** Source records follows **

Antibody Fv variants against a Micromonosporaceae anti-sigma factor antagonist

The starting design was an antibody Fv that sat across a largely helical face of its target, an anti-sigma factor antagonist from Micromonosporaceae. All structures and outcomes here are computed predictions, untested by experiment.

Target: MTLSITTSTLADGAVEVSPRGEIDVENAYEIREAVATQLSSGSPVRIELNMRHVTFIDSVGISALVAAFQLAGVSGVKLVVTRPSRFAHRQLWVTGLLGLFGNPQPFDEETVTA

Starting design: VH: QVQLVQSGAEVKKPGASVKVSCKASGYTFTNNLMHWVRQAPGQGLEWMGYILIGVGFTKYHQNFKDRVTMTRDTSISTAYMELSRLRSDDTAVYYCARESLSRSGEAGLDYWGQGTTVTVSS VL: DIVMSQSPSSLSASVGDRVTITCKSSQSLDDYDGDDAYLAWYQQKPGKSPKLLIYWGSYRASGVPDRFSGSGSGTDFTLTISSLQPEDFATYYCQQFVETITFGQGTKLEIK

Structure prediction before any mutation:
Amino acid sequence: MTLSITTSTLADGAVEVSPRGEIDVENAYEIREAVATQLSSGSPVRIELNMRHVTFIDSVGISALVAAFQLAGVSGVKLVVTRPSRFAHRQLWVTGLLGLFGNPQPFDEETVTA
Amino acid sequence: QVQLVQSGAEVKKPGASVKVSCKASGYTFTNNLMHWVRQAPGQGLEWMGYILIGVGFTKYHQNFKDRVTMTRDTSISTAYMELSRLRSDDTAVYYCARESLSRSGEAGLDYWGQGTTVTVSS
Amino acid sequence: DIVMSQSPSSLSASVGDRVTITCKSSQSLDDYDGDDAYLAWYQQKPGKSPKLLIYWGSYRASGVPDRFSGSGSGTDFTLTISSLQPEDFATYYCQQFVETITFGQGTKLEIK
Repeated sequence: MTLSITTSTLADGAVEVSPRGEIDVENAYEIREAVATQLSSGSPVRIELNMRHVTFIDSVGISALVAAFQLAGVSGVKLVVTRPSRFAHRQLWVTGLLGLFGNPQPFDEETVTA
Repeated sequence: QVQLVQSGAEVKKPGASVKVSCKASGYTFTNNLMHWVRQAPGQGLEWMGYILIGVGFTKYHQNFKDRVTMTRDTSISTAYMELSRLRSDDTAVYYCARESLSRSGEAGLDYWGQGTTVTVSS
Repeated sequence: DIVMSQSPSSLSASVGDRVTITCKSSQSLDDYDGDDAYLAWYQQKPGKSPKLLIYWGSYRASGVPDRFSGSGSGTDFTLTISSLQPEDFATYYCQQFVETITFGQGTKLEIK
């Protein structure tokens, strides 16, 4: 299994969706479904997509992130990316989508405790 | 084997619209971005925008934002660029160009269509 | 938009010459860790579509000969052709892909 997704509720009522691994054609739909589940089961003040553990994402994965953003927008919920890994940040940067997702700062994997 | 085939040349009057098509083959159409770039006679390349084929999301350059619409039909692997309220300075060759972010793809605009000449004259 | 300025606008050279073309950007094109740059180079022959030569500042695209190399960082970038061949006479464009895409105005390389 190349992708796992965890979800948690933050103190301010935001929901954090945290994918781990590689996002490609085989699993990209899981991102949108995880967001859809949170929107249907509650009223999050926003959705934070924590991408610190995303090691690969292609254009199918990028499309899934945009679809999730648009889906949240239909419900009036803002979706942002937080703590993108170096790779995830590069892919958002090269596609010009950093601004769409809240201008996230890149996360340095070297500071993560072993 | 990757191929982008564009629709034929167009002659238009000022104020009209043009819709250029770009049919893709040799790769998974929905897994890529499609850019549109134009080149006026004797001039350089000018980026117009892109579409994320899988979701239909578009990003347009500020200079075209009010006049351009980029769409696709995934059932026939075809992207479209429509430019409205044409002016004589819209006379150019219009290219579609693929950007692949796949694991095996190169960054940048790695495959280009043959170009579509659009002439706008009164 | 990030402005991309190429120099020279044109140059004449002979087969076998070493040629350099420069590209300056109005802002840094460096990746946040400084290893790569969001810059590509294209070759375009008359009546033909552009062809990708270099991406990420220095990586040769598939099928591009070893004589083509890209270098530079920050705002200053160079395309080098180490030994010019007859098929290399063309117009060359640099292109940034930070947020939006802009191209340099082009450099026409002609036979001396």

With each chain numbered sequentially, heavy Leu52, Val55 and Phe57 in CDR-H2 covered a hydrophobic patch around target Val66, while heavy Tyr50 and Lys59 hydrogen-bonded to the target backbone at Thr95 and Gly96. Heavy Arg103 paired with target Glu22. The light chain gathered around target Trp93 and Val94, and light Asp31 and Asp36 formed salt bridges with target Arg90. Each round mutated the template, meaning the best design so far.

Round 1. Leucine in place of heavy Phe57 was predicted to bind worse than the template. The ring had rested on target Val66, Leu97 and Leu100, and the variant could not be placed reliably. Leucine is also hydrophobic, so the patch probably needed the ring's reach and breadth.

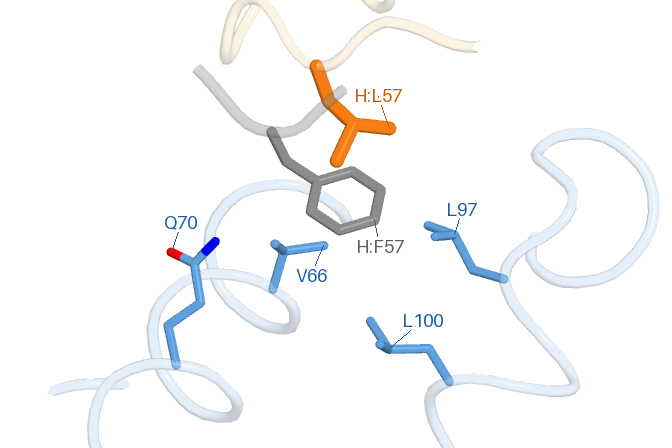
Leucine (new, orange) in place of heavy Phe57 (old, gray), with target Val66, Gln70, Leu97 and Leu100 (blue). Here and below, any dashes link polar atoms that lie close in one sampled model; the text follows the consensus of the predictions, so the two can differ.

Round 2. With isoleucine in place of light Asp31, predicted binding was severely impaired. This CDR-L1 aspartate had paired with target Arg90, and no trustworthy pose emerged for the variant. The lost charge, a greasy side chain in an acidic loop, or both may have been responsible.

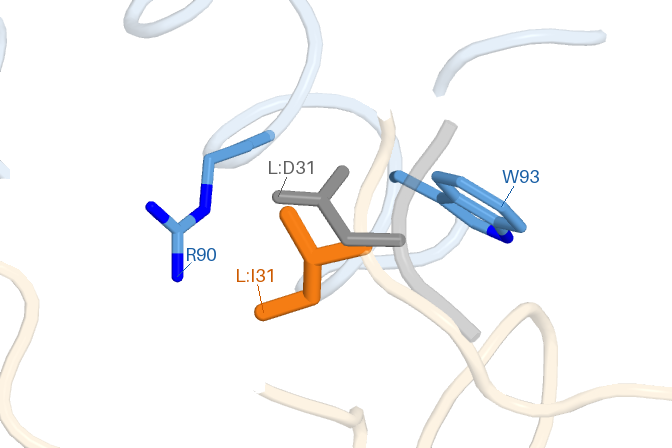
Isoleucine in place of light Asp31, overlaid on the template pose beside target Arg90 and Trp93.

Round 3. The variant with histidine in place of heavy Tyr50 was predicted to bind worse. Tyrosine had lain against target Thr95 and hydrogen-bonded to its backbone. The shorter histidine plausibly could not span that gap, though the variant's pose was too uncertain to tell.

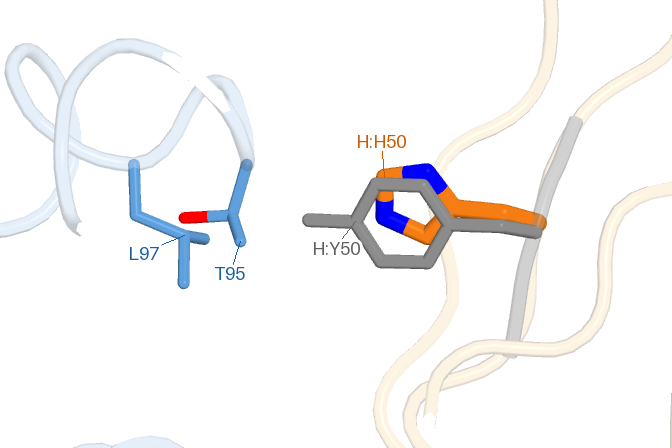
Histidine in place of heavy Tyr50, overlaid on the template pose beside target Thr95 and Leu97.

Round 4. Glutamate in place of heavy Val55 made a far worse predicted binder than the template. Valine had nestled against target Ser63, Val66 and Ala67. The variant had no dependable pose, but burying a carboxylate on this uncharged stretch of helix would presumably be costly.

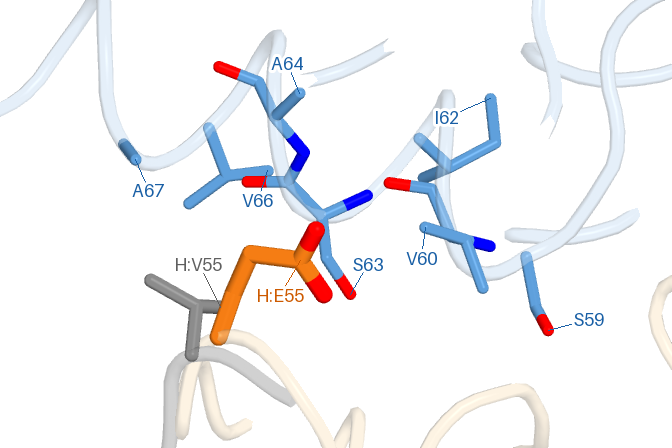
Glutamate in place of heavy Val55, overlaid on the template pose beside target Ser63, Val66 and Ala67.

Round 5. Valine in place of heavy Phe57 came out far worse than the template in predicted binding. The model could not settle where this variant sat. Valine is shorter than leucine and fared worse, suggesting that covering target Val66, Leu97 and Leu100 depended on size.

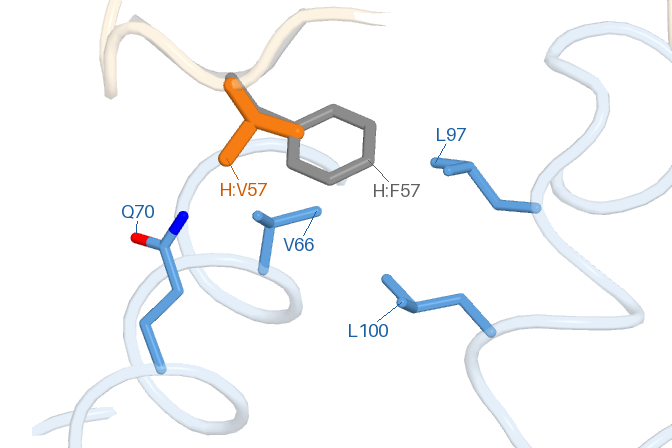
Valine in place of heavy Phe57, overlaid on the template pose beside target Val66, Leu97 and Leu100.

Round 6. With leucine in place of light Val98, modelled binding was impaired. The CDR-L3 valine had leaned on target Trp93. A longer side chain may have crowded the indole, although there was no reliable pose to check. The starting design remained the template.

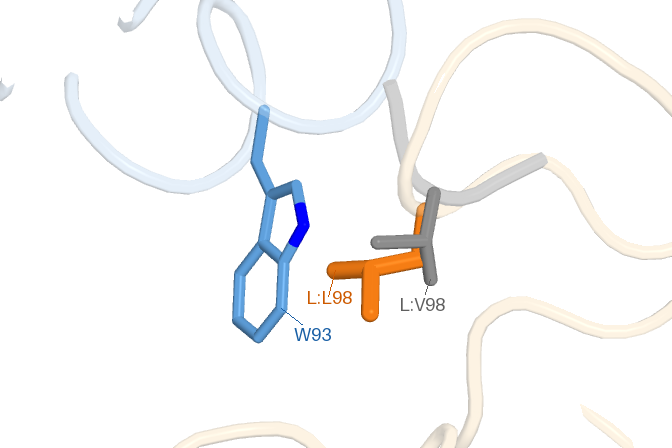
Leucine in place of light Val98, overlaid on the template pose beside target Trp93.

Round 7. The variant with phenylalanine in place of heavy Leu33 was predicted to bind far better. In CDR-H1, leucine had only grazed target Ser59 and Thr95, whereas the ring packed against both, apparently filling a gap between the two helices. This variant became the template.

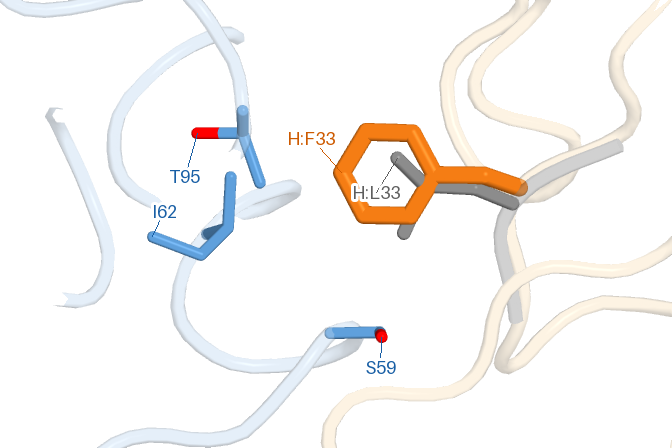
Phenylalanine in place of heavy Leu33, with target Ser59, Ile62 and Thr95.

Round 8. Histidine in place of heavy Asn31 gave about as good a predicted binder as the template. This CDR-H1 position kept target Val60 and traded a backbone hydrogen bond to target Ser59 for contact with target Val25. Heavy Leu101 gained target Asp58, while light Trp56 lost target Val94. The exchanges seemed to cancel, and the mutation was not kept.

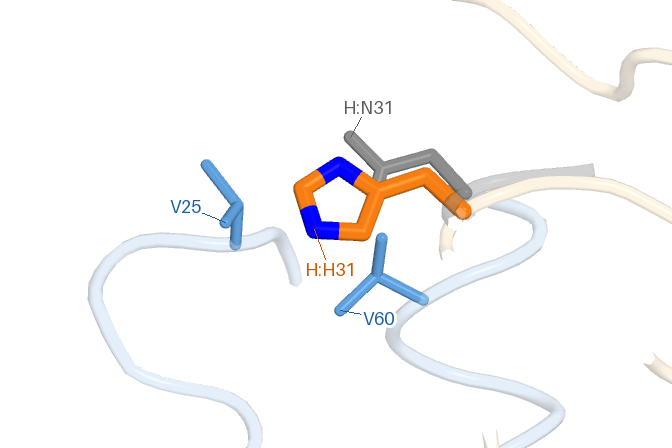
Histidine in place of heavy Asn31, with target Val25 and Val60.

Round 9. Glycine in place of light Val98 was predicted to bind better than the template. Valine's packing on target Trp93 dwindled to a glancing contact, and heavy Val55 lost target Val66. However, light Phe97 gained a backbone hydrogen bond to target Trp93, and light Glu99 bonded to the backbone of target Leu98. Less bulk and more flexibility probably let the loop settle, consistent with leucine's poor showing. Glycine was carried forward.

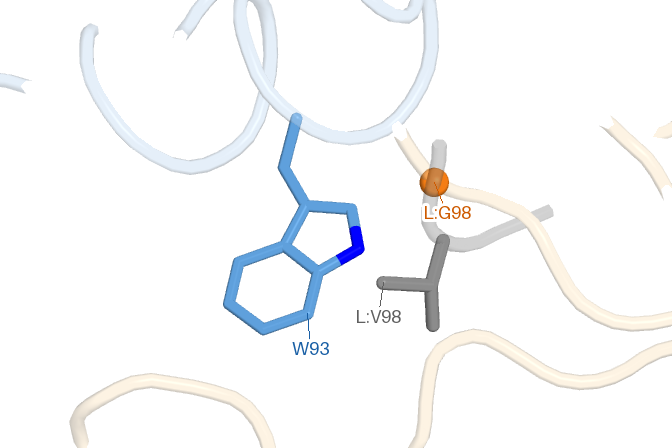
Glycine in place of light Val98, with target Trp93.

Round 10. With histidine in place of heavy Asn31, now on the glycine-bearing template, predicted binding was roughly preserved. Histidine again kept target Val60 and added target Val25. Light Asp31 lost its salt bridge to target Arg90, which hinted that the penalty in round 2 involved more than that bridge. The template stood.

** End of Source records **

## Assignment:
Scan the records for lines that hold "kept", and reproduce each one you find.

## Final answer:
Round 8. Histidine in place of heavy Asn31 gave about as good a predicted binder as the template. This CDR-H1 position kept target Val60 and traded a backbone hydrogen bond to target Ser59 for contact with target Val25. Heavy Leu101 gained target Asp58, while light Trp56 lost target Val94. The exchanges seemed to cancel, and the mutation was not kept.
Round 10. With histidine in place of heavy Asn31, now on the glycine-bearing template, predicted binding was roughly preserved. Histidine again kept target Val60 and added target Val25. Light Asp31 lost its salt bridge to target Arg90, which hinted that the penalty in round 2 involved more than that bridge. The template stood.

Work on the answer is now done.